Cad Technician / Engineering Systems Controller

About MeiraGTx

MeiraGTx is a clinical-stage gene therapy company focused on developing potentially curative treatments for patients living with serious diseases. We currently have six programs in clinical development including three ocular indications, a salivary gland condition, and a Parkinson’s disease program. Our initial focus on diseases of the eye, salivary gland and central nervous system is based on the significant unmet medical need coupled with the high potential gene therapy has to provide meaningful clinical benefit in these areas. With headquarters in New York and London, our global footprint provides us the opportunity to partner with leading institutions around the world, allowing us to deepen our understanding of diseases and their progression.

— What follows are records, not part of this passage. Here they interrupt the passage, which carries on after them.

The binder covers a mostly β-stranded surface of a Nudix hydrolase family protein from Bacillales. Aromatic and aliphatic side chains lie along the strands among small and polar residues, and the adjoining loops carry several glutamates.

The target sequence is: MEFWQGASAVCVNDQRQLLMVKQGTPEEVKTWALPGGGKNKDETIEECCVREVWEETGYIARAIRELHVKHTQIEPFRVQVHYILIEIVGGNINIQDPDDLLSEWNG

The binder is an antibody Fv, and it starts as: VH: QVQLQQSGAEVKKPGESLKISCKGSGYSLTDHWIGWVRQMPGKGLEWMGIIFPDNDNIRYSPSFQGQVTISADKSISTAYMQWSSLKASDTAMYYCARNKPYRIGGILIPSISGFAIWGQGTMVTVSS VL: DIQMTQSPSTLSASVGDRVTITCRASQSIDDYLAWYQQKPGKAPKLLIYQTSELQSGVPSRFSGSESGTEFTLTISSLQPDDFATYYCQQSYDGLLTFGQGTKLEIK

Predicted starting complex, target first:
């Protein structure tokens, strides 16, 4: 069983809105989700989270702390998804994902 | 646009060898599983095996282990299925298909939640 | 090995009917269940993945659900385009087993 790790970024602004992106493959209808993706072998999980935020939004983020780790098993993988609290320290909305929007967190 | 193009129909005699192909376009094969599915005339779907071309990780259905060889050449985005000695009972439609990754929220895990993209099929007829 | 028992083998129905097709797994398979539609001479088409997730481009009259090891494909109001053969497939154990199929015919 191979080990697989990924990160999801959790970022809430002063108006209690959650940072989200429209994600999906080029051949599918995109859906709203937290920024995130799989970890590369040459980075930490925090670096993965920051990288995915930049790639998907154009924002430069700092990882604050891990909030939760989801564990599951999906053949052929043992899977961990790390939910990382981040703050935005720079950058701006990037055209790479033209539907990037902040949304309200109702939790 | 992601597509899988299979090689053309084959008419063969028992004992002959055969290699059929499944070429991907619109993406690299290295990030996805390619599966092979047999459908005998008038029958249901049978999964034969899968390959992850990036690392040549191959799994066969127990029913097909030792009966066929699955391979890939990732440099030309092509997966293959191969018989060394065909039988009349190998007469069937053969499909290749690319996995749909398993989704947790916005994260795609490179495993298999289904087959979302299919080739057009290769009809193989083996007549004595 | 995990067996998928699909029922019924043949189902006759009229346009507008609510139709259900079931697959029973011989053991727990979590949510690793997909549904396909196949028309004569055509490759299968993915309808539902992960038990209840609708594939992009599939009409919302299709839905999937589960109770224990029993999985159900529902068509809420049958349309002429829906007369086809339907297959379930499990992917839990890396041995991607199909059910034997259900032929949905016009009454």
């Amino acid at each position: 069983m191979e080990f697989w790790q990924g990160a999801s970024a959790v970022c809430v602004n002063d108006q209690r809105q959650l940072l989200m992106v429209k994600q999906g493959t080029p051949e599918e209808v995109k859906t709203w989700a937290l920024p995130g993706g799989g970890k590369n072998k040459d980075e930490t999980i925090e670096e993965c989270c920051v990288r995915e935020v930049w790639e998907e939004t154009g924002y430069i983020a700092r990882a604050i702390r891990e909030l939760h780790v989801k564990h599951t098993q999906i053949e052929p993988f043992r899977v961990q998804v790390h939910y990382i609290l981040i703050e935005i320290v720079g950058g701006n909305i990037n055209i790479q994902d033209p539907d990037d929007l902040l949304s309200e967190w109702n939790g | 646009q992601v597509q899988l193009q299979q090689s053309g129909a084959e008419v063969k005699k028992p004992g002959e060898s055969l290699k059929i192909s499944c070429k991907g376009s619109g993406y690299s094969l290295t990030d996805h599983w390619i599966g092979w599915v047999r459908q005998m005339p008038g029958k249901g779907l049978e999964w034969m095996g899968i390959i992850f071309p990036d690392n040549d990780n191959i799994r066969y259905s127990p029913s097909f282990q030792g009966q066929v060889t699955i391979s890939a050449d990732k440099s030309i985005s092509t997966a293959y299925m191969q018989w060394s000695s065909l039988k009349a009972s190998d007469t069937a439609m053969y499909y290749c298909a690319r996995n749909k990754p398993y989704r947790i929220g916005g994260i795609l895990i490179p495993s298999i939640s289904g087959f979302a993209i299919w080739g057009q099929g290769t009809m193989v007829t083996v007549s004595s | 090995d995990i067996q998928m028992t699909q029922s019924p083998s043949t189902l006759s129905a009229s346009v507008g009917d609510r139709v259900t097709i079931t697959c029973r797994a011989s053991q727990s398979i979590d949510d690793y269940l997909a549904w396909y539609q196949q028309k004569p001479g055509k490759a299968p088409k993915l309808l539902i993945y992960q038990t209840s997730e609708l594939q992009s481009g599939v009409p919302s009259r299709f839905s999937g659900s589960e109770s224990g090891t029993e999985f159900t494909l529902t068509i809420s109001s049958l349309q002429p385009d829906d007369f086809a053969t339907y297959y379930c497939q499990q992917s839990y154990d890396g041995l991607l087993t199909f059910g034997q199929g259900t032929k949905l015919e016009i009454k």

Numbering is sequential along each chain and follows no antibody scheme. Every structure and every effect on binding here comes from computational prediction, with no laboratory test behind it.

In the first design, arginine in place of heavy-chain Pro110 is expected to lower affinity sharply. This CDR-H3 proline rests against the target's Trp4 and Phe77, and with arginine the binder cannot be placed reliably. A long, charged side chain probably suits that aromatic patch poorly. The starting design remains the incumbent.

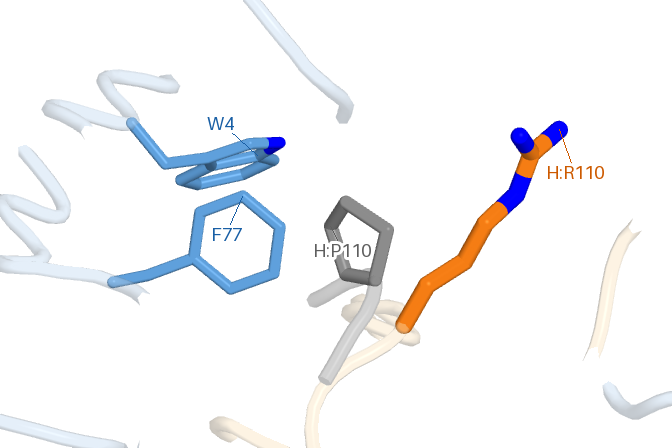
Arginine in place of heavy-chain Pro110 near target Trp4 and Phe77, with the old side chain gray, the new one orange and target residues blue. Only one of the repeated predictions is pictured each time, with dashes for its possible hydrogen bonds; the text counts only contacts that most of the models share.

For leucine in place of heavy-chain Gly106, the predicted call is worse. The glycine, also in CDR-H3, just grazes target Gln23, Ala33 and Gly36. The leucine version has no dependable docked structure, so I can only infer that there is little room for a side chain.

Our team was built with deep expertise in gene therapy development, allowing us to efficiently advance our programs from preclinical to clinical development. Our core capabilities in viral vector design and optimization and gene therapy manufacturing give us a differentiated approach to developing gene therapies. Additionally, we are developing proprietary technology to potentially enable innovative gene therapy treatments whose expression can be turned on and off with an easily administered small molecule. We believe temporal control of gene therapy products has the potential to transform the gene therapy landscape.

Our state-of-the-art manufacturing facility, completed in early 2018, was designed to meet global regulatory requirements, including the current good manufacturing practices (cGMP) required by the Medicines and Healthcare products Regulatory Agency (MHRA) in the UK and the U.S. Food and Drug Administration (FDA). The 29,000-square foot facility has the flexibility and capacity to produce sufficient product for all our clinical trials and will scale to commercial capacity.

Purpose of Job

Act as the Cad Technician and Engineering System Controller for MeiraGTx Shannon, ensuring that site drawings, engineering specifications are maintained  appropriately according to relevant procedures.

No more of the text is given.